UNITED NATIONS: The humanitarian crisis in the Darfur region in Sudan has reached deadly proportions: thousands killed, one million people displaced, over 150,000 refugees fleeing into neighbouring Chad and entire villages wiped out by marauding militia groups.

Still, US Secretary of State Colin Powell and UN Secretary- General Kofi Annan have refused to describe the killings by the Janjaweed militia as "genocide". Salih Booker, executive director of the Washington-based Africa Action, said that 20,000 people in and outside the United States have signed a petition urging Powell to declare that "genocide" is taking place in Darfur.

"We want an immediate US-led intervention to stop the killings," Booker said. The petition is to be presented to Powell later this week on his return from Sudan, where he met on Tuesday with Sudanese President Lt. Gen. Omar Hassan Bashir.

"The Khartoum government is clearly responsible for the genocide taking place in Darfur, and yet it continues to deny its role and to obstruct humanitarian access to the region," Booker added.

"Rather than travelling half-way around the world to hold talks with this murderous regime, Powell could achieve much more by simply uttering one word - genocide," he said.

During his visit to Khartoum on Tuesday, Powell told reporters that US officials were still studying the humanitarian situation in Sudan. "What we are seeing is a disaster, a catastrophe, and we can find the right label for it later. We have to deal with it now," he said.

Lavinia Limon, executive director of the US Committee for Refugees, said that "President (George W.) Bush must call this crime by its rightful name - 'genocide' - and act immediately to stop it, and not merely request but force Khartoum to permit unfettered humanitarian access."

The Sudanese government, implicitly accused of supporting the Janjaweed militia, has denied any involvement in the mass killings. Asked if the killings could be characterized as "genocide", Annan told reporters last week: "Based on the reports that I have received, I can't at this stage call it genocide."

"There are massive violations of international humanitarian law," Annan admitted, "but I am not ready to describe it as genocide or ethnic cleansing." Asked if he accepts the denials by the Sudanese government, he said: "I don't have specific evidence, but from all accounts they can do something about the Janjaweed."

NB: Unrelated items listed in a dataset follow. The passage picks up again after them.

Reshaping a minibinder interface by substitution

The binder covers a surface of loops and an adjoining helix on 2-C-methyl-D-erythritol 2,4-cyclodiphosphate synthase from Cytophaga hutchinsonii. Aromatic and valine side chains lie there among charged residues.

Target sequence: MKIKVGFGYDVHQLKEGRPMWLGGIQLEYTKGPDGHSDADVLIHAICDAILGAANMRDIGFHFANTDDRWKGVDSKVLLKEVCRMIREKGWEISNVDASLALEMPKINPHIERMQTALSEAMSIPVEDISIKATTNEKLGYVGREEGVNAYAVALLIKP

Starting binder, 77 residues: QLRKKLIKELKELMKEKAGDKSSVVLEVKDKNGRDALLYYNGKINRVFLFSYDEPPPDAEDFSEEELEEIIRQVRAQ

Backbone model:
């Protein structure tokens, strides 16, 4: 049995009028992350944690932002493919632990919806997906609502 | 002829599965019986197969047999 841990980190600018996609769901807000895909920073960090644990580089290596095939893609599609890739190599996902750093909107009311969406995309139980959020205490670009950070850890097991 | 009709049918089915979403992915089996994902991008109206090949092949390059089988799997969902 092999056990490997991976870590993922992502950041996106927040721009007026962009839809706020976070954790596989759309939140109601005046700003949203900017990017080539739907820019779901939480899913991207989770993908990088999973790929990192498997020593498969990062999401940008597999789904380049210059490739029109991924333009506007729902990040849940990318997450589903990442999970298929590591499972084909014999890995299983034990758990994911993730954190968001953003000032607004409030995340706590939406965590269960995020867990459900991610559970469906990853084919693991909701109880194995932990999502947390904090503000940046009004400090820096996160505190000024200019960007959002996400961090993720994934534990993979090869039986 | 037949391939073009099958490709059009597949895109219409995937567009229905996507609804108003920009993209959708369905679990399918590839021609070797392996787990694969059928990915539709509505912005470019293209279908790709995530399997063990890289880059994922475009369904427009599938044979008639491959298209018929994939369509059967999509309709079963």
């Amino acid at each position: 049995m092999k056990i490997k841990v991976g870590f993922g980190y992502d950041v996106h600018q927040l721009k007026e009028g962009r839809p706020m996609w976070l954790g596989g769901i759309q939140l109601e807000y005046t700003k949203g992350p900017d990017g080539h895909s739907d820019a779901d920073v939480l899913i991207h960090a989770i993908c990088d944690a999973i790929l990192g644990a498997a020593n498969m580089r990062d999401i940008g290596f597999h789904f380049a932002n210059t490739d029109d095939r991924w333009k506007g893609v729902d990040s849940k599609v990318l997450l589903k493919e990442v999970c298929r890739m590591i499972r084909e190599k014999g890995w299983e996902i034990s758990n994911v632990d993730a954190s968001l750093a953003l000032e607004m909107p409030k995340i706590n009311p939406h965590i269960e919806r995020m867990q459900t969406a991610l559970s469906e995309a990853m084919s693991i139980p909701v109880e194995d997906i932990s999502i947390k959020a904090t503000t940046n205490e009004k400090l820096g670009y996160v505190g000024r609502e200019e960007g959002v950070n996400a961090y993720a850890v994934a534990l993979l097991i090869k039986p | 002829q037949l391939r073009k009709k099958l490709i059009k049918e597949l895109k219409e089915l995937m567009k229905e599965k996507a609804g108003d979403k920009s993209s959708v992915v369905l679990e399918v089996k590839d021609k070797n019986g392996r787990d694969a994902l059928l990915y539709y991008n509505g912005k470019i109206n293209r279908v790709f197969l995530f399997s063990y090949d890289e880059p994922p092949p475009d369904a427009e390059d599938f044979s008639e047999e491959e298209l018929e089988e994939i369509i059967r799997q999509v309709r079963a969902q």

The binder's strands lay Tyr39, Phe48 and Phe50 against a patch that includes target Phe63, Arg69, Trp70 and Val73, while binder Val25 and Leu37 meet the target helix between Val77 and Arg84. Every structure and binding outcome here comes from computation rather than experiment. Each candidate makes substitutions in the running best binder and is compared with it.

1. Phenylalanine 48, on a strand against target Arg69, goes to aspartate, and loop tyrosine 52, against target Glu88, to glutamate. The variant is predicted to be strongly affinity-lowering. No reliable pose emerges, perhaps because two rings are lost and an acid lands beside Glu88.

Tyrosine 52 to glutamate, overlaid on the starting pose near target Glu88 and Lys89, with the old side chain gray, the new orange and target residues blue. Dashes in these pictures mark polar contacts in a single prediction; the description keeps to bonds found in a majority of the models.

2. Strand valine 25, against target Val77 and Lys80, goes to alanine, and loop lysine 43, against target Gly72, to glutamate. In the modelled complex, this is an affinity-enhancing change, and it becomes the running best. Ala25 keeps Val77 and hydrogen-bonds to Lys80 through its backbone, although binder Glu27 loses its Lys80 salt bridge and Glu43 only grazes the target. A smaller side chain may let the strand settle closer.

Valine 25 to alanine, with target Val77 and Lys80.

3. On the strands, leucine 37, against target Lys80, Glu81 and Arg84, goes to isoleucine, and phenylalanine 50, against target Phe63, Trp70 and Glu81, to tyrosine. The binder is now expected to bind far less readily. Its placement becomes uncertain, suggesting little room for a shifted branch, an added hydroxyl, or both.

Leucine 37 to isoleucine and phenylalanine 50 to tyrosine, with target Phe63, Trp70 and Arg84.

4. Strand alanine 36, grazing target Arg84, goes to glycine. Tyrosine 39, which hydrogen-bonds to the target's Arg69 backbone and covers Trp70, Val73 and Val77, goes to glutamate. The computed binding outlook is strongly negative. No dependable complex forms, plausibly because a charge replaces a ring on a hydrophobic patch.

Annan is also due to meet with Sudanese officials in Khartoum later this week to put pressure on the government to allow humanitarian workers free access to Darfur. Africa Action has rejected Powell's and Annan's visit to Sudan as "dangerously naove".

After a 13-day tour of Sudan in early June, a UN human rights expert Asma Jahangir told reporters that the number of black Africans killed by Arab Janjaweed militias is "bound to be staggering".

There is no doubt that Khartoum had sponsored, armed or recruited the so-called Janjaweed militias, said Jahangir, the UN special rapporteur on extrajudicial, summary or arbitrary executions.

She said the militias - who, like their targets, are predominantly Muslim - often wear the uniforms of government soldiers and use government vehicles. The United States has been accused of dragging its feet over Darfur primarily because it doesn't want to undermine a US- brokered power-sharing agreement signed last month between the Sudanese government and the Sudan's People's Liberation Army (SPLA) in southern Sudan.

The agreement is being viewed as a prelude to a peace pact to end a 21-year-old civil war in the southern part of the country. "Unless we resolve the Darfur situation and do it correctly, all of that (in southern Sudan) is put at risk," Powell said on Tuesday.

Bill Fletcher, Jr., President of TransAfrica Forum, told IPS that the international community is always slow to respond to internal situations in any country. More often than not there is a fear that an intervention will be used against them in the future, he said. -Dawn/The Inter Press News Service.